Вот так мы и сидели на бугре земли, как пара птенцов на краю гнезда. Болтали и всё время озирались по сторонам, на всякий опасно-секретный случай. Беседа была взрослой, да и проблемы у нас были совсем не мальчишеские.
Старшие рассказывали, что во время войны детство заканчивалось быстро, а у нас, хоть и не война, но то, что нам готовило неведомое завтра, было не менее пугавшим.
— Если мы из двенадцатого и одиннадцатого, где тогда лазы в остальные миры? — задумался я вслух.
А одиннадцатый поднял меня на смех. Просто, начал хохотать и кататься по пригорку, как колобок. Когда ему надоело надрывать пузо, он взглянул на меня непонимающим взглядом и спросил:
— Ты и об этом ни в зуб ногой? Может ты ещё не знаешь, почему нас посредниками называют?

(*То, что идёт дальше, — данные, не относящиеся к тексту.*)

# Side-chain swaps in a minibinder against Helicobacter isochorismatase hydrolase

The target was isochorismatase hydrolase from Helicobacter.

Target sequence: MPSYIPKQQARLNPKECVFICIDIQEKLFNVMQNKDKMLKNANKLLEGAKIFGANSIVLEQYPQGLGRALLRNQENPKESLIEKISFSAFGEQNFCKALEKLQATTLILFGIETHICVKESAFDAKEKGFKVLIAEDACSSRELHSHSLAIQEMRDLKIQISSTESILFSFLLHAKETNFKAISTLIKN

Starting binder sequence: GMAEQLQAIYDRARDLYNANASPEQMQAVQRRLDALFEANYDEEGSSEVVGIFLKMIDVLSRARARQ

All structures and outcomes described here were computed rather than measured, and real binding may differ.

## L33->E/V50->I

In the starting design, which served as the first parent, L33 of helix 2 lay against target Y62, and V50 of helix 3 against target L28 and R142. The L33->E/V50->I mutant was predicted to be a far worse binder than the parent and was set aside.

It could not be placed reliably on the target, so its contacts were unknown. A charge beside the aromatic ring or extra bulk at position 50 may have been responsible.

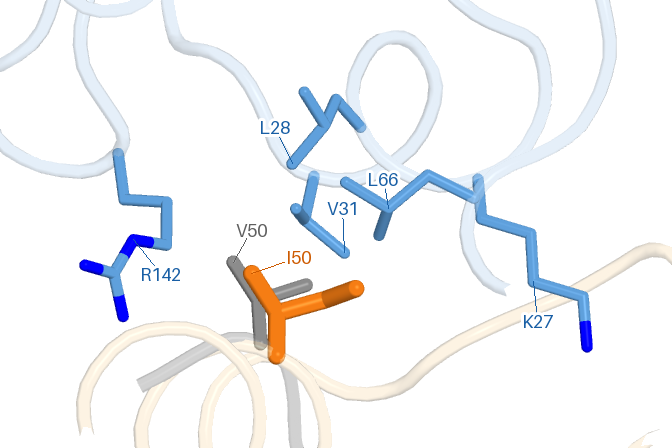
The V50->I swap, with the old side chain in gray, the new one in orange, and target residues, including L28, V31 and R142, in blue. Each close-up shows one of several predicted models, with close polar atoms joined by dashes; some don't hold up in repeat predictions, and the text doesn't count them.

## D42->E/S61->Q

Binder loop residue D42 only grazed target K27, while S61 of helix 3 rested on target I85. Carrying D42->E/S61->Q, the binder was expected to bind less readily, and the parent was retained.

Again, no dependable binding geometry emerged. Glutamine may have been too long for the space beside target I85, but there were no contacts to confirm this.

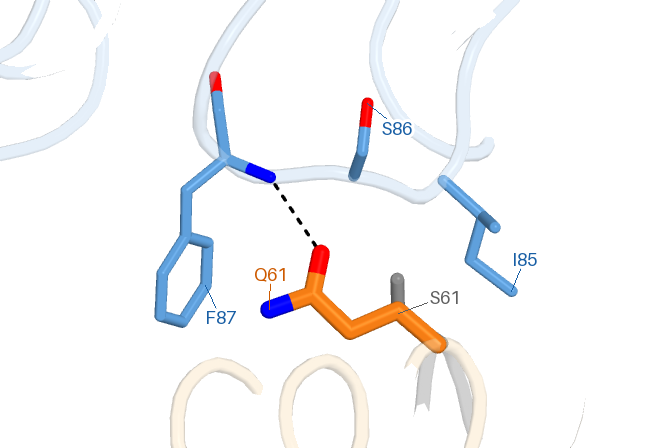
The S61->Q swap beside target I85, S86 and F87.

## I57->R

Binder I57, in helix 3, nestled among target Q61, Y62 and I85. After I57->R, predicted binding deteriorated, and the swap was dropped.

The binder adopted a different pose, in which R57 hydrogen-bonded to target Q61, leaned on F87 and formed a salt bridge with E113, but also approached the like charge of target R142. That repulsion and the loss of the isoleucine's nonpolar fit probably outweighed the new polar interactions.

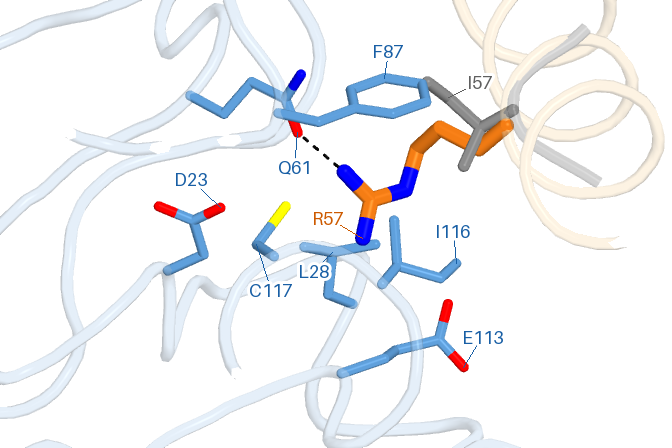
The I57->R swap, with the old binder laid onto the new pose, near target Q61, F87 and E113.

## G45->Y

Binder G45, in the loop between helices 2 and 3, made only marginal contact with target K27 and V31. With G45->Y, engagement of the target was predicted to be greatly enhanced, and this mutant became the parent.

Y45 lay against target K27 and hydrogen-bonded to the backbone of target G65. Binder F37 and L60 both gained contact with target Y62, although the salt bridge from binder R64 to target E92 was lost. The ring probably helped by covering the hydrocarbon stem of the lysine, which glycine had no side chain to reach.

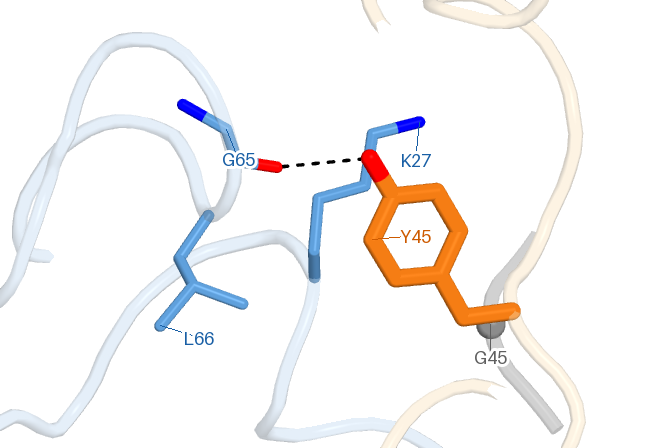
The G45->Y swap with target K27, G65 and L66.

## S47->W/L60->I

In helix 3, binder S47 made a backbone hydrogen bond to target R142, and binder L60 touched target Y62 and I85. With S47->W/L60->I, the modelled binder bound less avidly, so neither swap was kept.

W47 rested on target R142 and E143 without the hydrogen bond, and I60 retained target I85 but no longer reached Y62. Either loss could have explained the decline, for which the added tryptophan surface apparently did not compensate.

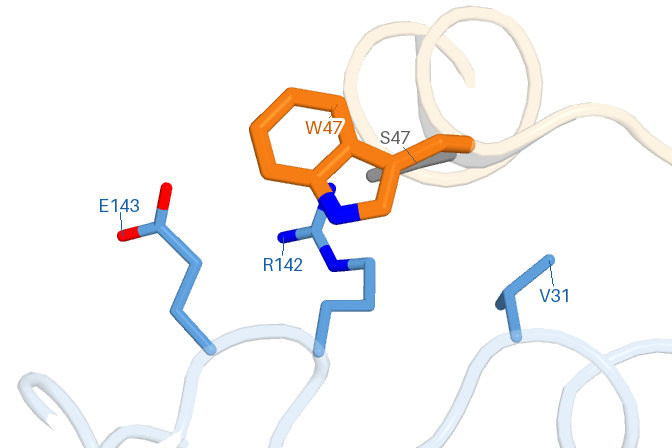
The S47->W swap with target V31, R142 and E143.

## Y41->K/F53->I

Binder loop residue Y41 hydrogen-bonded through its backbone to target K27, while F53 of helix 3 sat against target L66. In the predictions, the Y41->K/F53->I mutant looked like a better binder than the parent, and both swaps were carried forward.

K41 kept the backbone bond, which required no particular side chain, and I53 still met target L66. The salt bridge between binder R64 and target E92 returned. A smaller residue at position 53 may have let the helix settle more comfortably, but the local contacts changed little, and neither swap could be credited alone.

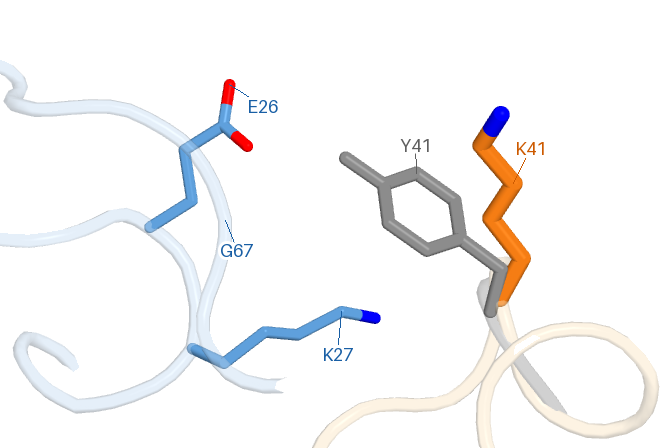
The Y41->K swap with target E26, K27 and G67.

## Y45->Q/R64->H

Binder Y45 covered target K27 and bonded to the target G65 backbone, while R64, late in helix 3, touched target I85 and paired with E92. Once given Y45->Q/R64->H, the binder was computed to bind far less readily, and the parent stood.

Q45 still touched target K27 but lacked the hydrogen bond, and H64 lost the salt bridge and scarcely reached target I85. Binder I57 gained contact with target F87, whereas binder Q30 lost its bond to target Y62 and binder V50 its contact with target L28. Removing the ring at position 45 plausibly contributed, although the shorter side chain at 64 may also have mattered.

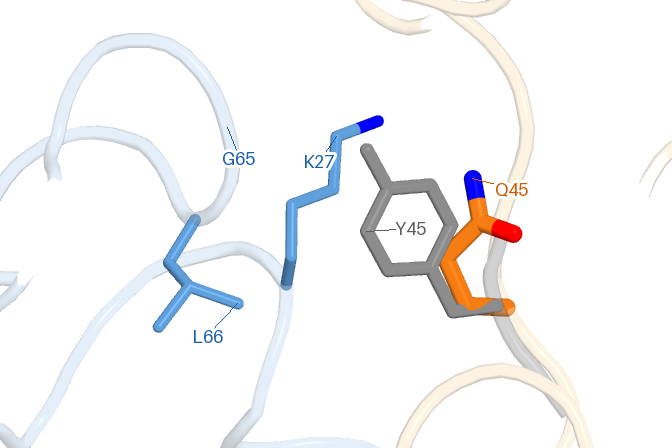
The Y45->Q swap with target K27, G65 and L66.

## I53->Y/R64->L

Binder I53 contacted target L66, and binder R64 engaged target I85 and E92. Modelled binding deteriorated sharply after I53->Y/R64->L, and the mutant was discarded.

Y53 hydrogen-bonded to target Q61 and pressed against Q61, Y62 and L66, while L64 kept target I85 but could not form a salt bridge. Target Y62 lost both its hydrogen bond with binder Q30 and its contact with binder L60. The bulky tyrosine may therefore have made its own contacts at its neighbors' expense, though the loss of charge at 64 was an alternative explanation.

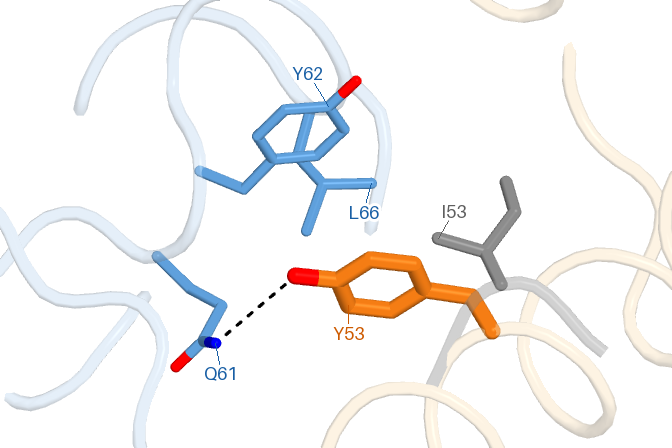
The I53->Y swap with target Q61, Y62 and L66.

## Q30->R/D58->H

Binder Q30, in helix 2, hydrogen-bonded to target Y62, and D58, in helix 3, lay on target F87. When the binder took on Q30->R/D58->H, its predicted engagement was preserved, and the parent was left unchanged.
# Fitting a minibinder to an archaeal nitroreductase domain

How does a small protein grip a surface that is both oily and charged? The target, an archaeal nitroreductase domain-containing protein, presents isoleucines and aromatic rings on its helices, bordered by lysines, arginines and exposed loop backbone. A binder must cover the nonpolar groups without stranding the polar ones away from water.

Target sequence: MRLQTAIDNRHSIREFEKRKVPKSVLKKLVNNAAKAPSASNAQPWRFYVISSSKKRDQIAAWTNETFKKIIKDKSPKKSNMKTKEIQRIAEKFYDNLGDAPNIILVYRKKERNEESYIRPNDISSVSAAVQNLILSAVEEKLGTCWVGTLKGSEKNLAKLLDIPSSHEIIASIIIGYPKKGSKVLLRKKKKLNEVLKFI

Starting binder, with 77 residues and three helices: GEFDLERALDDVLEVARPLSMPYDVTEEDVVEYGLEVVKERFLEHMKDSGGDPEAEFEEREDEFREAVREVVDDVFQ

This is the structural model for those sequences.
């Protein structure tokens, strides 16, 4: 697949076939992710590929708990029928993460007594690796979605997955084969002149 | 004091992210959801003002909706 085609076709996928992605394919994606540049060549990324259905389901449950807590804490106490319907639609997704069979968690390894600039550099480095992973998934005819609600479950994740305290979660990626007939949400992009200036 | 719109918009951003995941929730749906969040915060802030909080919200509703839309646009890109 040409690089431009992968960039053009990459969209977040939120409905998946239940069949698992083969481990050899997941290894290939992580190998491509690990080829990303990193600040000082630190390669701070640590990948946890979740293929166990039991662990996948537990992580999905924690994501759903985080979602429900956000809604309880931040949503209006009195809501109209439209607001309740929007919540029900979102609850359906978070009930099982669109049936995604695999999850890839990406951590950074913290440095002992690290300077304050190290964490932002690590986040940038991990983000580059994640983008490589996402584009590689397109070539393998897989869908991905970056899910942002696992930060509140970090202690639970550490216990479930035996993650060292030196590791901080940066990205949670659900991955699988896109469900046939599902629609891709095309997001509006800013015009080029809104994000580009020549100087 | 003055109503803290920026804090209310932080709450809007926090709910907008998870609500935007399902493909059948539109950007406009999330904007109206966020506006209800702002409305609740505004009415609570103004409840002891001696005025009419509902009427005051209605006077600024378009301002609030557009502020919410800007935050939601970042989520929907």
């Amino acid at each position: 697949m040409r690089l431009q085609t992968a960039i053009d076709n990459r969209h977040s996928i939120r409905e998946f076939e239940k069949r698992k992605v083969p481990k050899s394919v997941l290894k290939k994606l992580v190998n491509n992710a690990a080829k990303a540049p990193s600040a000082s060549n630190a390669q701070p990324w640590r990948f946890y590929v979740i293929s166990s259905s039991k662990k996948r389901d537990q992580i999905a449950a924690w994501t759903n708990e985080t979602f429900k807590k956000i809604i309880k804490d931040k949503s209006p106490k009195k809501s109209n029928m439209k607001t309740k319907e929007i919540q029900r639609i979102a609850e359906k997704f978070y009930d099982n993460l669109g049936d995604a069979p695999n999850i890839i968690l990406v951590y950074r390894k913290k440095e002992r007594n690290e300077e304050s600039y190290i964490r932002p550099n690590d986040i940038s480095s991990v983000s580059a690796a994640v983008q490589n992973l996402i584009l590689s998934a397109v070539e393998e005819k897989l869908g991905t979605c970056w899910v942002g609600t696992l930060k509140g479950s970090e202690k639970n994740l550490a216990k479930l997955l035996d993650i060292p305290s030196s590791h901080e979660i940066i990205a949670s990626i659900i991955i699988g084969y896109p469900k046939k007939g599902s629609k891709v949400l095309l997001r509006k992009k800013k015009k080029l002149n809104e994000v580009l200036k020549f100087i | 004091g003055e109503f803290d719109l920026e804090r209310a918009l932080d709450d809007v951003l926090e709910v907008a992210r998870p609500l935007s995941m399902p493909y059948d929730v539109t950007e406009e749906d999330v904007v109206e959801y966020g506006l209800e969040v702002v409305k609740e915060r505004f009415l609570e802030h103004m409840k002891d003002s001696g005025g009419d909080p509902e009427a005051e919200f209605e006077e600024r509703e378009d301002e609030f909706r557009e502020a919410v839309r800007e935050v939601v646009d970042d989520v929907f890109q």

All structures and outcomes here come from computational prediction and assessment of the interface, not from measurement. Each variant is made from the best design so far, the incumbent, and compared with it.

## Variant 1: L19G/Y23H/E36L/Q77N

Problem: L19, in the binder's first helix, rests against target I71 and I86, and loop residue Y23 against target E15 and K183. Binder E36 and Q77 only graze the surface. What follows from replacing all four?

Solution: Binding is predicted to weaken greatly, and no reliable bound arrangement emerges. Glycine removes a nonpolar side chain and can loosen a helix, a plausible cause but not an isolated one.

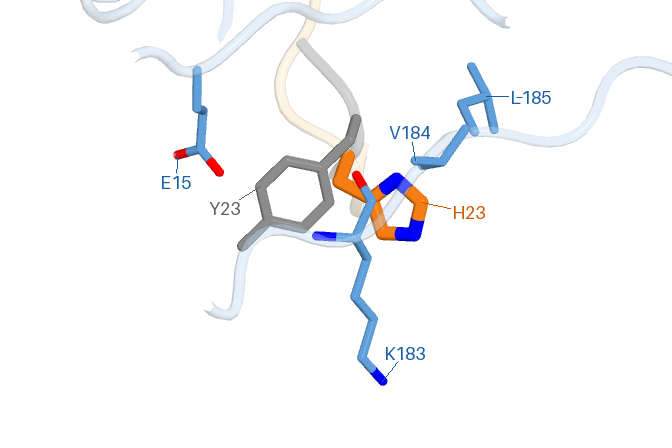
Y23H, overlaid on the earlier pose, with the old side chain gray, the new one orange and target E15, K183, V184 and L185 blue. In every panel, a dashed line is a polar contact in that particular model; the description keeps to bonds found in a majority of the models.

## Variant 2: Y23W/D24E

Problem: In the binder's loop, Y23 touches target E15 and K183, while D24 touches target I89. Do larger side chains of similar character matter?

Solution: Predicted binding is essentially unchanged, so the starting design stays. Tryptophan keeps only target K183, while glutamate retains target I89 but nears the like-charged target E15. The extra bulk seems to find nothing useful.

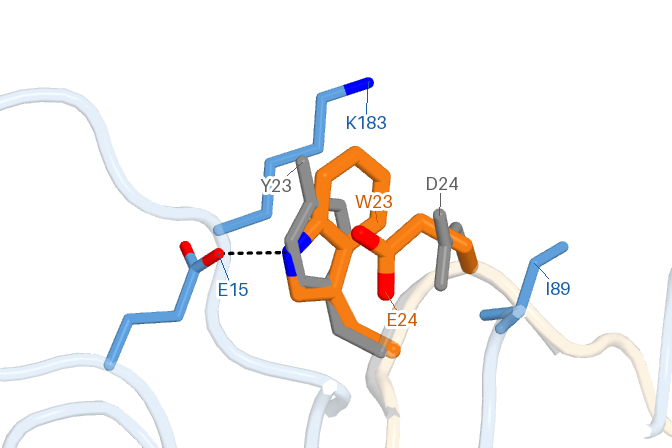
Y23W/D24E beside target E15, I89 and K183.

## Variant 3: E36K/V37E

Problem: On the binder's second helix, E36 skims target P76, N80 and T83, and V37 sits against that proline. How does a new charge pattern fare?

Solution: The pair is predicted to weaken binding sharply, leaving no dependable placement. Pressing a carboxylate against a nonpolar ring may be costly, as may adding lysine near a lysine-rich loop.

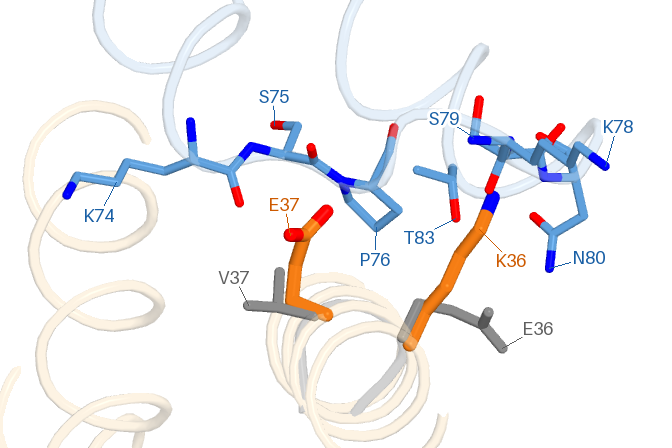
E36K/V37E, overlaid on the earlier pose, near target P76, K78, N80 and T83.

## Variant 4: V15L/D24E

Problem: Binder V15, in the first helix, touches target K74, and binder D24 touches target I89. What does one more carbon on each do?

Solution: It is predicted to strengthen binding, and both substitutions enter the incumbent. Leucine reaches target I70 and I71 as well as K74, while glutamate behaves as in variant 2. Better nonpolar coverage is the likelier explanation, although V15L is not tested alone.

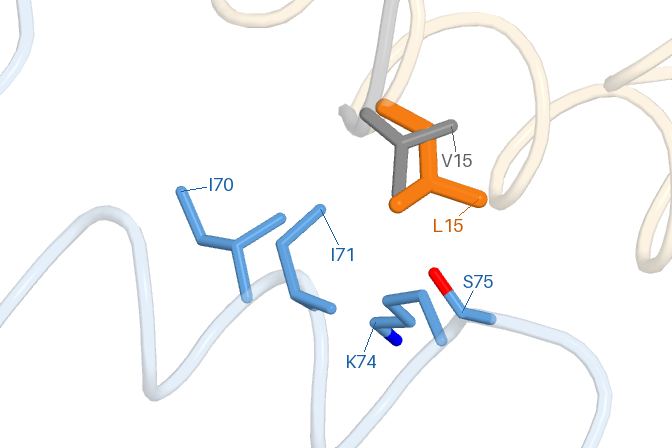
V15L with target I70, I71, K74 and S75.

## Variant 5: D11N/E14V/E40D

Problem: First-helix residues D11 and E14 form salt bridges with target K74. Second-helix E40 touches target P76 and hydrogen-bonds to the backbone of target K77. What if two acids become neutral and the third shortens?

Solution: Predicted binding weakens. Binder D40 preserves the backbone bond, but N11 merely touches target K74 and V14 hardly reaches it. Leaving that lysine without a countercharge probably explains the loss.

Тут я разобиделся. Оскорбился и обозлился на самого себя, на деда, на весь двенадцатый мир. Хотел уже плюнуть на всё и уйти домой, но взял себя в руки и признался, что не знаю, почему.
Близнец похлопал меня по плечу, снял бутафорские очки и просветил темноту в моей голове.
— В том-то и дело, что таких дыр между мирами много. Поэтому люди иногда забредают в соседние. Представляешь, что с ними тогда происходит? — объяснил он и ненадолго задумался. — Мы будем им посредниками. Провожать их домой, пока в дурдом не загремели, или ещё что с ними не случилось.
Говорят, нескольких таких в КГБ забрали. Что такое КГБ я не знаю, но ничего хорошего, это точно. Бабка сказывала, что и учиться нам теперь нельзя, чтобы в это КГБ не забрали и опыты над нами не делали. Только я не знаю, что такое опыты, а ты знаешь?
— Нет, — выдохнул я с безразличием.
Мне стало грустно и паршиво. Я же догадался, кто стучал в калитку. Уже готов был взять шефство над другим собой и всё ему объяснять, успокаивать, а вышло наоборот. Ко мне пришли и окунули, как котёнка догадливой мордой в сметану. Только в моём случае сметана оказалась с горечью и обидой.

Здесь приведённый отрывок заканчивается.